Saturday, 31 January 2009

Too Easy




Bam! Too easy! Cyril is in the trap within an hour. Now Dad has a problem - how to keep a squirrel reasonably happy in a trap right through the night and round to morning when we can take him away from here sufficient distance.
Naturally, I offer to help - that's me looking up at the loft-hatch from the bottom of the ladder "calmly" offering to assist. (Mum says more like dancing around, squeaking and pleading to be allowed to come up into the loft where the daft humans have a squirrel in a trap which they actually want to keep alive !! How absurd is that?)
I'm shut in the loo while the animal is brought down the ladder. Mum and Dad decide to release him on the back terrace hoping he'll flee and be so upset by the trapping experience, he never comes back. Ha! He scampers right, dives back into the Albertine rose, up the back of the house, out round the soffit and gutters, and over the roof, headed, we guess, straight back to the hole (now blocked) back into his nice warm loft.

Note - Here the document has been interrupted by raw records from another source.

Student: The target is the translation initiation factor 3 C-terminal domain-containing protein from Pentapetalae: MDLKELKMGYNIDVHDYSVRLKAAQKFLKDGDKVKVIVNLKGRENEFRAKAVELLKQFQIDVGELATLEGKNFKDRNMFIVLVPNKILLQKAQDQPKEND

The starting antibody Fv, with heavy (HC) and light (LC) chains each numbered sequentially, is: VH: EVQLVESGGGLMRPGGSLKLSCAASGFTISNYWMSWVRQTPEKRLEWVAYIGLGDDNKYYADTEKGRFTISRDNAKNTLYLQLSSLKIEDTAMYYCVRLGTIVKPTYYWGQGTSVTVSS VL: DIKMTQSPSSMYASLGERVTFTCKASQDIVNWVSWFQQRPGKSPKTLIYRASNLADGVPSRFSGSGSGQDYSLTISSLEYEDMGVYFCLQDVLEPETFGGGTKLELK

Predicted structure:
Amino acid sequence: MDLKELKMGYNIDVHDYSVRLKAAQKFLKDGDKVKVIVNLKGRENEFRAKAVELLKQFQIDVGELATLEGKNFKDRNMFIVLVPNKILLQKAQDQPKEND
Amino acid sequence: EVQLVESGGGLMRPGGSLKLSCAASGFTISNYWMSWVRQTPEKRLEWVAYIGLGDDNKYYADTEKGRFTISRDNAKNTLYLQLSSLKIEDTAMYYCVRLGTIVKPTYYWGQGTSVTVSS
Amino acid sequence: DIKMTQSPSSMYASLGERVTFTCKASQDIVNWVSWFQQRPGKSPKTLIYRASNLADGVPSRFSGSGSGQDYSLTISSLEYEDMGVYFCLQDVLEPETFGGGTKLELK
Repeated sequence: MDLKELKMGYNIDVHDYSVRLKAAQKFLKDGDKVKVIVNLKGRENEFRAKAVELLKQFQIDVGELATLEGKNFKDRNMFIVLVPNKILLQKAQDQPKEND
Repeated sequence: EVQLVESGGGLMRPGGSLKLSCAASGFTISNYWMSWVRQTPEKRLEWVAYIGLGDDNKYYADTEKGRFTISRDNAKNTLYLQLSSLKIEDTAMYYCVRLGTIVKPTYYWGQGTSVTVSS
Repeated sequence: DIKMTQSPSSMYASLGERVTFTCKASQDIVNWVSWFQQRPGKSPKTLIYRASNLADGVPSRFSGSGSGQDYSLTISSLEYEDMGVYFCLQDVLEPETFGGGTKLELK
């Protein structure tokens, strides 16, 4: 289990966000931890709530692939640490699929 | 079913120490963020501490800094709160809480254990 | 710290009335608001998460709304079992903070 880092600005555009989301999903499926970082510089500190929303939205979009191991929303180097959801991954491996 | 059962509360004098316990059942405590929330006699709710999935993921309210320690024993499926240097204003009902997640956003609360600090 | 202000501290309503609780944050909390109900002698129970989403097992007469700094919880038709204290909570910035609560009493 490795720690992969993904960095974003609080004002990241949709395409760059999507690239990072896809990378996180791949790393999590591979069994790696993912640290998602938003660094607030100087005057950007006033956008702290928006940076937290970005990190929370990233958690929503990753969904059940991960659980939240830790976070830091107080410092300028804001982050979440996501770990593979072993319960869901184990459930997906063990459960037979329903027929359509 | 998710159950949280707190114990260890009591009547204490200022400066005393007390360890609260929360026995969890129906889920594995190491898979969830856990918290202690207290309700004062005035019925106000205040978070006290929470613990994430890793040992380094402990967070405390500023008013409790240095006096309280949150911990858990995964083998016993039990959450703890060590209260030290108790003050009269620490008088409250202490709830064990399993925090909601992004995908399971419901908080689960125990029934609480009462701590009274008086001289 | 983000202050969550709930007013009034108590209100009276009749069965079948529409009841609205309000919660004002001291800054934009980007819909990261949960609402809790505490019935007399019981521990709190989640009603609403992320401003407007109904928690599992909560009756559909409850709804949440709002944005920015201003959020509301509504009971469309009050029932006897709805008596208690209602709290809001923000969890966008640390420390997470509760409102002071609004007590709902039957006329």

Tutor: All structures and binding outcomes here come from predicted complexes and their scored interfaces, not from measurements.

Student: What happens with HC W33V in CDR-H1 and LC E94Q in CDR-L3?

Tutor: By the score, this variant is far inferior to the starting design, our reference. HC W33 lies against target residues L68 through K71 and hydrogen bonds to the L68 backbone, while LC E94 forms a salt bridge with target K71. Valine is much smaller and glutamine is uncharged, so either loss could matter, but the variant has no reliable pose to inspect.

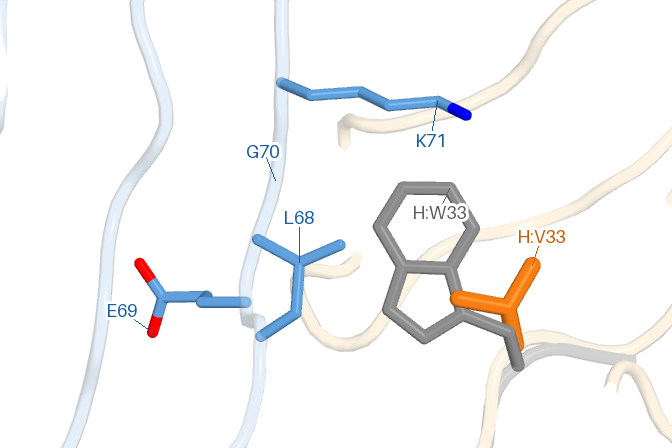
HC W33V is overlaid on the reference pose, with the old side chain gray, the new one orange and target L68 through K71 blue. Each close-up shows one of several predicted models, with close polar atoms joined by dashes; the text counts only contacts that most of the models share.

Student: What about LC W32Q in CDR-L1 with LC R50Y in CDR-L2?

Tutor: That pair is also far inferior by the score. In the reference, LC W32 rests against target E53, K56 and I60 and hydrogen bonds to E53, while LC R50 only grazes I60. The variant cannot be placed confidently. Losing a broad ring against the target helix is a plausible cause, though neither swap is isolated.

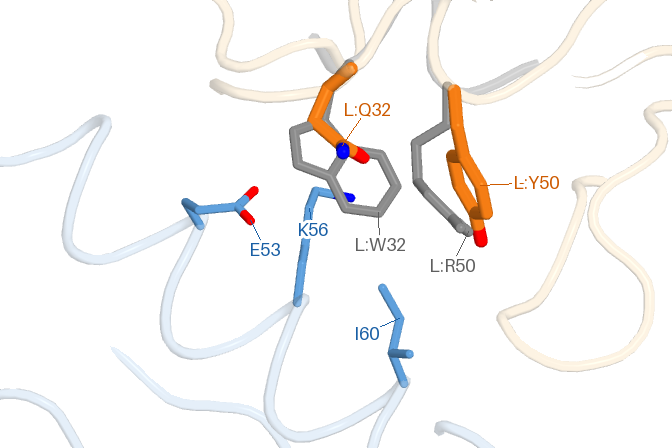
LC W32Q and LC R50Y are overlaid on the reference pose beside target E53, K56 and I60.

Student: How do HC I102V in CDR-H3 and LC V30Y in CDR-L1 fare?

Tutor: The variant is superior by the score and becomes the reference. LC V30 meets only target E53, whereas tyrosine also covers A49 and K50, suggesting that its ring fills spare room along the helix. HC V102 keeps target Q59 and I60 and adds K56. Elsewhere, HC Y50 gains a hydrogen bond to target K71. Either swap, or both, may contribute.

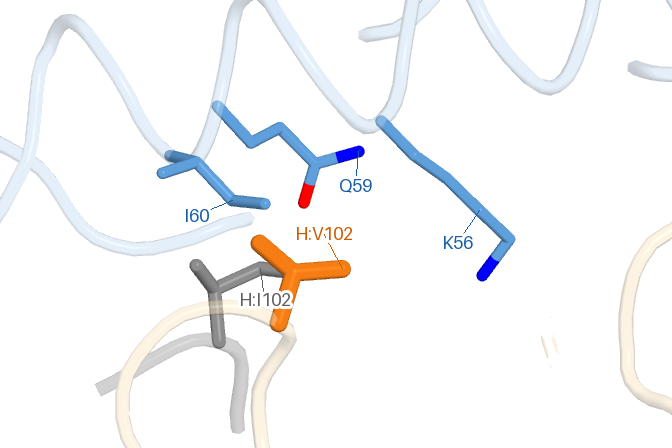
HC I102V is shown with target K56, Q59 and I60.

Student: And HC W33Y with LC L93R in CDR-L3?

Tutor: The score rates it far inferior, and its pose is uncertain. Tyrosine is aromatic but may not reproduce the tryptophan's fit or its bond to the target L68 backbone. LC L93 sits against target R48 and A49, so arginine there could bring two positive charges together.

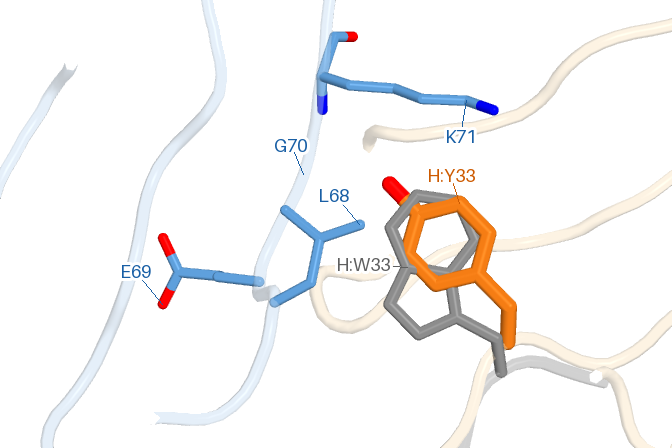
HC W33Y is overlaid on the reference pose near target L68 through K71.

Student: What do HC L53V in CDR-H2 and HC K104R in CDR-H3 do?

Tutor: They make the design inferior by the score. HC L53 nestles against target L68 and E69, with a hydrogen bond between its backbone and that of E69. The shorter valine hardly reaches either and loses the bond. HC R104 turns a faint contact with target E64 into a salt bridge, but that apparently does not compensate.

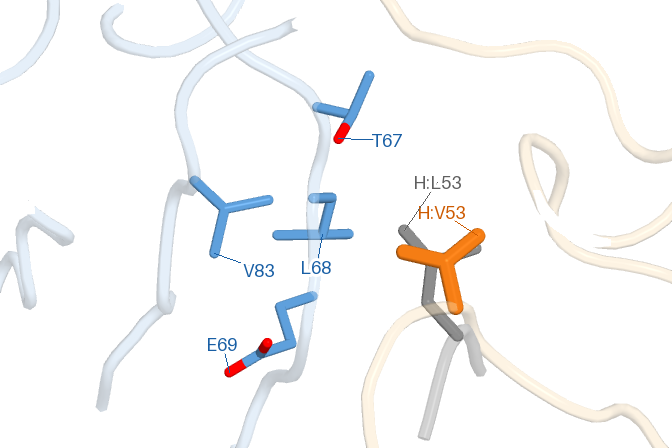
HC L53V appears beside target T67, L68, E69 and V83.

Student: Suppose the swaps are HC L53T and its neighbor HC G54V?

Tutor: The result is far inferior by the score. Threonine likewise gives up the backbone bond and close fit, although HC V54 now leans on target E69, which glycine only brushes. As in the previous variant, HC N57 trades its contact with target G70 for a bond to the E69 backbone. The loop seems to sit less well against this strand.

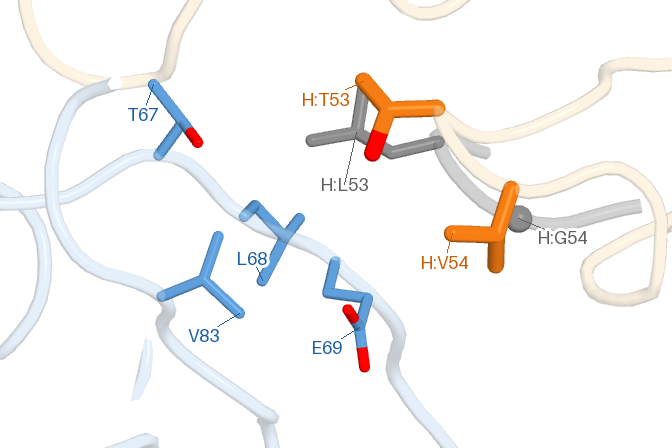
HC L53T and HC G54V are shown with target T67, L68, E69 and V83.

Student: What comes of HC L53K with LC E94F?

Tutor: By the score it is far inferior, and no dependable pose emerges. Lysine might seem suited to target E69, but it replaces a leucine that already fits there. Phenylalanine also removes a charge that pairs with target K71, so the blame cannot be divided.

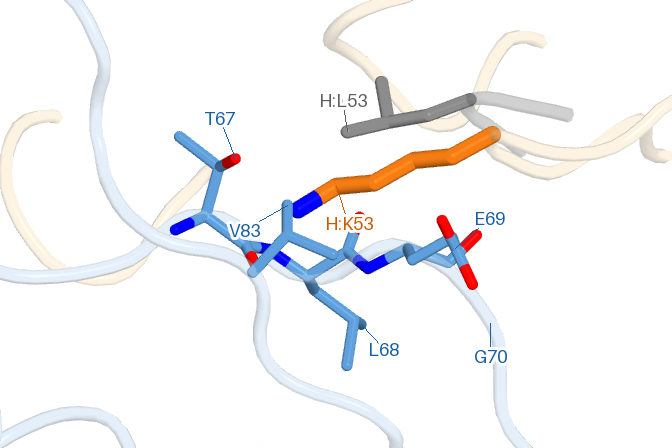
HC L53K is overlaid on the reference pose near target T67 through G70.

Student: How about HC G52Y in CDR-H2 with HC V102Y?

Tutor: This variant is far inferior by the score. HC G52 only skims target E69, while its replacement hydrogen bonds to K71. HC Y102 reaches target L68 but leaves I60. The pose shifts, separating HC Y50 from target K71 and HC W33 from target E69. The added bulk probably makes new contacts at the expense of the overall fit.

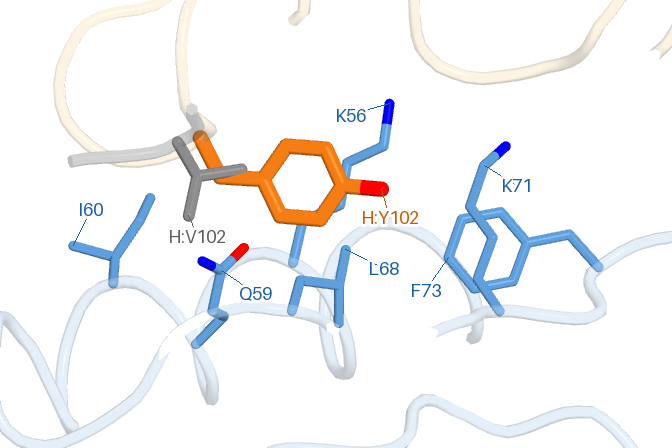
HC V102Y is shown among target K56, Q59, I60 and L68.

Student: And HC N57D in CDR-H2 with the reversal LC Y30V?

A pic here, too of him in the trap and, for good measure, one of the tiny hole down into the gable end above the bay where Dad (not a small bloke) has to crawl in order to get at the starling/squirrel hole.
A friend on one of Mum's Internet chat sites happily informs us that we have just broken the law - the release of wild animals "into the wild" is forbidden by the Countryside and Wildlife Act 1981..... oops

Since the release day (Wednesday) we have heard squirrelly scrabblings only once, and we now think this is what has happened. When Dad blocked the holes on Sunday, Cyril may have been hidden up in the loft, keeping quiet. He was then effectively trapped in the loft, unbeknownst to us, round till Wednesday without food or water. When Dad set the trap, he must have been starving, and dived on the offered cheese and peanut butter, heedless of the trap dangers.
By trapping and releasing him outdoors, we probably saved his life. Anyway, so far, other than those quick scrabblings, which we now think were him outside the blocks trying to find his way back in, it's all gone quiet. My Client humbly submits m'lud, that we did not release him "into the wild" as he was set free on the very civilised terrace table and, anyway, our actions were well intentioned..... (gulp).
For now though, the trap is up there, re-set, and armed with a peanut butter-smeared walnut, and all ears are prick'd for the sound of squirrelly feet on the loft boards again.
One down-side to this, of course, is that the starling are also excluded from nesting in that gable this spring.
Deefer

1 comment:

Anonymous said...

He is fairly cute though, and he will thank you in the long run.